- [Given data]
::::

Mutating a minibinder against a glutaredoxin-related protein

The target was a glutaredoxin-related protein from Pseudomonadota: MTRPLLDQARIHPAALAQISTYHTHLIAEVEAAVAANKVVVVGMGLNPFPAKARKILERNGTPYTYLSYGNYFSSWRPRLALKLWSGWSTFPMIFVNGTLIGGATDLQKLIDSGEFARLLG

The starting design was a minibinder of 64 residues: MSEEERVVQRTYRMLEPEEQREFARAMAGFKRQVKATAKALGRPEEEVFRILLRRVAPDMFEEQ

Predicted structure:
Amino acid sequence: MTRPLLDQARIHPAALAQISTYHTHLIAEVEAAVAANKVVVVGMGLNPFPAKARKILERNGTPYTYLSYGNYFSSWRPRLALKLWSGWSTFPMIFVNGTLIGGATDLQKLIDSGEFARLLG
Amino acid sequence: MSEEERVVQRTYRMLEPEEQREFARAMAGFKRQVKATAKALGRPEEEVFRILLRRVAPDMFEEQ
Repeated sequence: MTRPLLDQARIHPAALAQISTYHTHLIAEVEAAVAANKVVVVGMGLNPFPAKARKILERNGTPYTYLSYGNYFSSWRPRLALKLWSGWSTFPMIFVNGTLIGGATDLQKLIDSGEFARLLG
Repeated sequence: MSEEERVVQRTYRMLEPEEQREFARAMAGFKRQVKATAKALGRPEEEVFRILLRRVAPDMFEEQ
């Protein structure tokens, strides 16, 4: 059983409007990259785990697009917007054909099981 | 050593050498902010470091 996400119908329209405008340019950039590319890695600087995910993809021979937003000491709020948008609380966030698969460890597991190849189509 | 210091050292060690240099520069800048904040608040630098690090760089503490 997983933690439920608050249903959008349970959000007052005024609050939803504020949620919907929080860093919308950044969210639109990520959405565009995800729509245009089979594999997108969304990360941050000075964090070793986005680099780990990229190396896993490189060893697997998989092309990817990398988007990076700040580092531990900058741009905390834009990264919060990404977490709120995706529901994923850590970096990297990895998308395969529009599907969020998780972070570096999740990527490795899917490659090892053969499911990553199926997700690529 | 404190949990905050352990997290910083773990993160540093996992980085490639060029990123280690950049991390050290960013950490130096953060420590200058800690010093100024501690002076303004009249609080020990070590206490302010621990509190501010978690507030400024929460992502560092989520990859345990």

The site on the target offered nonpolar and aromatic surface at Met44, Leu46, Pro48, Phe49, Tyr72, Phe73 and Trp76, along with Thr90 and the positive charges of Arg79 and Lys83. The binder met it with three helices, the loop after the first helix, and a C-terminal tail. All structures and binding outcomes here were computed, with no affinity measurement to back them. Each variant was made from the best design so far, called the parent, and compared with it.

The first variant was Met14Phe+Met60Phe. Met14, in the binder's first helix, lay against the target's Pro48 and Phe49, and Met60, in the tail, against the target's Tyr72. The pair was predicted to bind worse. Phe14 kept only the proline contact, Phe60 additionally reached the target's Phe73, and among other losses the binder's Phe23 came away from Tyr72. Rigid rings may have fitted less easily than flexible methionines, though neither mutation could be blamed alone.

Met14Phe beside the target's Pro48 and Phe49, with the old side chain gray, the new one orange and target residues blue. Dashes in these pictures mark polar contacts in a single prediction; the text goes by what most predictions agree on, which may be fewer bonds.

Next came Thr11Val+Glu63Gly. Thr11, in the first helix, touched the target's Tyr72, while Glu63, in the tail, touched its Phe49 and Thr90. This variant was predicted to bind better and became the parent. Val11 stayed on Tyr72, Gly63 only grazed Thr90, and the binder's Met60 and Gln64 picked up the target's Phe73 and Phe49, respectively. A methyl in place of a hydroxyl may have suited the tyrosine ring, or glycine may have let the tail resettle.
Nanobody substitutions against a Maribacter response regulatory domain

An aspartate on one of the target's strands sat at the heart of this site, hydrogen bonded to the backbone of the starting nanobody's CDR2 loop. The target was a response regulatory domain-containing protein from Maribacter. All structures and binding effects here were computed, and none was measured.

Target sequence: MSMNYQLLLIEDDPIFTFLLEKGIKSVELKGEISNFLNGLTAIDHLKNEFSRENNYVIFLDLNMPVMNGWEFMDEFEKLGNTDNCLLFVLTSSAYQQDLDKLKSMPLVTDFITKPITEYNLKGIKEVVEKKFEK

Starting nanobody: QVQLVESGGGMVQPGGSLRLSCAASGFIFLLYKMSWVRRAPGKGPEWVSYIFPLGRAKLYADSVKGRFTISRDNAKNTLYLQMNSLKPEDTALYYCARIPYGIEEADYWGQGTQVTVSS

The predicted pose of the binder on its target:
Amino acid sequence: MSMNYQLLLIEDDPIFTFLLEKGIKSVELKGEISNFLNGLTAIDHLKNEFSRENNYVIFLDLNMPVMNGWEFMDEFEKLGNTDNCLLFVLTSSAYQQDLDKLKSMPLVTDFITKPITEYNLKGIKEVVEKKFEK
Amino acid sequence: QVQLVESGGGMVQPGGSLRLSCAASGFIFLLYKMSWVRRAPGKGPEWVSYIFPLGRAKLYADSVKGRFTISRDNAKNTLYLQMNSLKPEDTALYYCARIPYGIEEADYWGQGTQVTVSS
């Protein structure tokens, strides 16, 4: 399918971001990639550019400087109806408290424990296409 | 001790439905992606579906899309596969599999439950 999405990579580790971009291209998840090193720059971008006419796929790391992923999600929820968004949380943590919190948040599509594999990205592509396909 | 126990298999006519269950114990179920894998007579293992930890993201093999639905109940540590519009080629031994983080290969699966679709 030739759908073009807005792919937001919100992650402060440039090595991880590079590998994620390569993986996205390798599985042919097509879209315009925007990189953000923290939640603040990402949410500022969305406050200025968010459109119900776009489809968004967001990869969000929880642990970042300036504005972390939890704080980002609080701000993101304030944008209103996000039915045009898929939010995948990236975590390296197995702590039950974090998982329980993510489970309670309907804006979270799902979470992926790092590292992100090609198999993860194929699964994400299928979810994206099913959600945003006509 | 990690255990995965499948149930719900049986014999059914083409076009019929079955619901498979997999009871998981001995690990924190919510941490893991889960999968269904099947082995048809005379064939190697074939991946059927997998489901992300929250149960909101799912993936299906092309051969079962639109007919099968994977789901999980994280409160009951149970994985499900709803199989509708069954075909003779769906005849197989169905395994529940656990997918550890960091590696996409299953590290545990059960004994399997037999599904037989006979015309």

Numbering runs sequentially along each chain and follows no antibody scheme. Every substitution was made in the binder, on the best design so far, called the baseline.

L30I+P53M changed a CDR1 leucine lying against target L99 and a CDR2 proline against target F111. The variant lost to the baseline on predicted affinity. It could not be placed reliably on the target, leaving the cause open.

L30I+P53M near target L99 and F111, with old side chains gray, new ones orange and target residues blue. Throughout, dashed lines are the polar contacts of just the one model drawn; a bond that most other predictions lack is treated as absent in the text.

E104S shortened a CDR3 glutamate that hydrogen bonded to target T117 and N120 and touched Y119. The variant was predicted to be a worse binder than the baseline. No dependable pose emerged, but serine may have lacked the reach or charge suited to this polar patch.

::::

- [Aim of the exercise]
Reproduce each entry word for word.

- [Response box]
Mutating a minibinder against a glutaredoxin-related protein

The target was a glutaredoxin-related protein from Pseudomonadota: MTRPLLDQARIHPAALAQISTYHTHLIAEVEAAVAANKVVVVGMGLNPFPAKARKILERNGTPYTYLSYGNYFSSWRPRLALKLWSGWSTFPMIFVNGTLIGGATDLQKLIDSGEFARLLG

The starting design was a minibinder of 64 residues: MSEEERVVQRTYRMLEPEEQREFARAMAGFKRQVKATAKALGRPEEEVFRILLRRVAPDMFEEQ

Predicted structure:
Amino acid sequence: MTRPLLDQARIHPAALAQISTYHTHLIAEVEAAVAANKVVVVGMGLNPFPAKARKILERNGTPYTYLSYGNYFSSWRPRLALKLWSGWSTFPMIFVNGTLIGGATDLQKLIDSGEFARLLG
Amino acid sequence: MSEEERVVQRTYRMLEPEEQREFARAMAGFKRQVKATAKALGRPEEEVFRILLRRVAPDMFEEQ
Repeated sequence: MTRPLLDQARIHPAALAQISTYHTHLIAEVEAAVAANKVVVVGMGLNPFPAKARKILERNGTPYTYLSYGNYFSSWRPRLALKLWSGWSTFPMIFVNGTLIGGATDLQKLIDSGEFARLLG
Repeated sequence: MSEEERVVQRTYRMLEPEEQREFARAMAGFKRQVKATAKALGRPEEEVFRILLRRVAPDMFEEQ
């Protein structure tokens, strides 16, 4: 059983409007990259785990697009917007054909099981 | 050593050498902010470091 996400119908329209405008340019950039590319890695600087995910993809021979937003000491709020948008609380966030698969460890597991190849189509 | 210091050292060690240099520069800048904040608040630098690090760089503490 997983933690439920608050249903959008349970959000007052005024609050939803504020949620919907929080860093919308950044969210639109990520959405565009995800729509245009089979594999997108969304990360941050000075964090070793986005680099780990990229190396896993490189060893697997998989092309990817990398988007990076700040580092531990900058741009905390834009990264919060990404977490709120995706529901994923850590970096990297990895998308395969529009599907969020998780972070570096999740990527490795899917490659090892053969499911990553199926997700690529 | 404190949990905050352990997290910083773990993160540093996992980085490639060029990123280690950049991390050290960013950490130096953060420590200058800690010093100024501690002076303004009249609080020990070590206490302010621990509190501010978690507030400024929460992502560092989520990859345990």

The site on the target offered nonpolar and aromatic surface at Met44, Leu46, Pro48, Phe49, Tyr72, Phe73 and Trp76, along with Thr90 and the positive charges of Arg79 and Lys83. The binder met it with three helices, the loop after the first helix, and a C-terminal tail. All structures and binding outcomes here were computed, with no affinity measurement to back them. Each variant was made from the best design so far, called the parent, and compared with it.

The first variant was Met14Phe+Met60Phe. Met14, in the binder's first helix, lay against the target's Pro48 and Phe49, and Met60, in the tail, against the target's Tyr72. The pair was predicted to bind worse. Phe14 kept only the proline contact, Phe60 additionally reached the target's Phe73, and among other losses the binder's Phe23 came away from Tyr72. Rigid rings may have fitted less easily than flexible methionines, though neither mutation could be blamed alone.

Met14Phe beside the target's Pro48 and Phe49, with the old side chain gray, the new one orange and target residues blue. Dashes in these pictures mark polar contacts in a single prediction; the text goes by what most predictions agree on, which may be fewer bonds.

Next came Thr11Val+Glu63Gly. Thr11, in the first helix, touched the target's Tyr72, while Glu63, in the tail, touched its Phe49 and Thr90. This variant was predicted to bind better and became the parent. Val11 stayed on Tyr72, Gly63 only grazed Thr90, and the binder's Met60 and Gln64 picked up the target's Phe73 and Phe49, respectively. A methyl in place of a hydroxyl may have suited the tyrosine ring, or glycine may have let the tail resettle.
Nanobody substitutions against a Maribacter response regulatory domain

An aspartate on one of the target's strands sat at the heart of this site, hydrogen bonded to the backbone of the starting nanobody's CDR2 loop. The target was a response regulatory domain-containing protein from Maribacter. All structures and binding effects here were computed, and none was measured.

Target sequence: MSMNYQLLLIEDDPIFTFLLEKGIKSVELKGEISNFLNGLTAIDHLKNEFSRENNYVIFLDLNMPVMNGWEFMDEFEKLGNTDNCLLFVLTSSAYQQDLDKLKSMPLVTDFITKPITEYNLKGIKEVVEKKFEK

Starting nanobody: QVQLVESGGGMVQPGGSLRLSCAASGFIFLLYKMSWVRRAPGKGPEWVSYIFPLGRAKLYADSVKGRFTISRDNAKNTLYLQMNSLKPEDTALYYCARIPYGIEEADYWGQGTQVTVSS

The predicted pose of the binder on its target:
Amino acid sequence: MSMNYQLLLIEDDPIFTFLLEKGIKSVELKGEISNFLNGLTAIDHLKNEFSRENNYVIFLDLNMPVMNGWEFMDEFEKLGNTDNCLLFVLTSSAYQQDLDKLKSMPLVTDFITKPITEYNLKGIKEVVEKKFEK
Amino acid sequence: QVQLVESGGGMVQPGGSLRLSCAASGFIFLLYKMSWVRRAPGKGPEWVSYIFPLGRAKLYADSVKGRFTISRDNAKNTLYLQMNSLKPEDTALYYCARIPYGIEEADYWGQGTQVTVSS
């Protein structure tokens, strides 16, 4: 399918971001990639550019400087109806408290424990296409 | 001790439905992606579906899309596969599999439950 999405990579580790971009291209998840090193720059971008006419796929790391992923999600929820968004949380943590919190948040599509594999990205592509396909 | 126990298999006519269950114990179920894998007579293992930890993201093999639905109940540590519009080629031994983080290969699966679709 030739759908073009807005792919937001919100992650402060440039090595991880590079590998994620390569993986996205390798599985042919097509879209315009925007990189953000923290939640603040990402949410500022969305406050200025968010459109119900776009489809968004967001990869969000929880642990970042300036504005972390939890704080980002609080701000993101304030944008209103996000039915045009898929939010995948990236975590390296197995702590039950974090998982329980993510489970309670309907804006979270799902979470992926790092590292992100090609198999993860194929699964994400299928979810994206099913959600945003006509 | 990690255990995965499948149930719900049986014999059914083409076009019929079955619901498979997999009871998981001995690990924190919510941490893991889960999968269904099947082995048809005379064939190697074939991946059927997998489901992300929250149960909101799912993936299906092309051969079962639109007919099968994977789901999980994280409160009951149970994985499900709803199989509708069954075909003779769906005849197989169905395994529940656990997918550890960091590696996409299953590290545990059960004994399997037999599904037989006979015309």

Numbering runs sequentially along each chain and follows no antibody scheme. Every substitution was made in the binder, on the best design so far, called the baseline.

L30I+P53M changed a CDR1 leucine lying against target L99 and a CDR2 proline against target F111. The variant lost to the baseline on predicted affinity. It could not be placed reliably on the target, leaving the cause open.

L30I+P53M near target L99 and F111, with old side chains gray, new ones orange and target residues blue. Throughout, dashed lines are the polar contacts of just the one model drawn; a bond that most other predictions lack is treated as absent in the text.

E104S shortened a CDR3 glutamate that hydrogen bonded to target T117 and N120 and touched Y119. The variant was predicted to be a worse binder than the baseline. No dependable pose emerged, but serine may have lacked the reach or charge suited to this polar patch.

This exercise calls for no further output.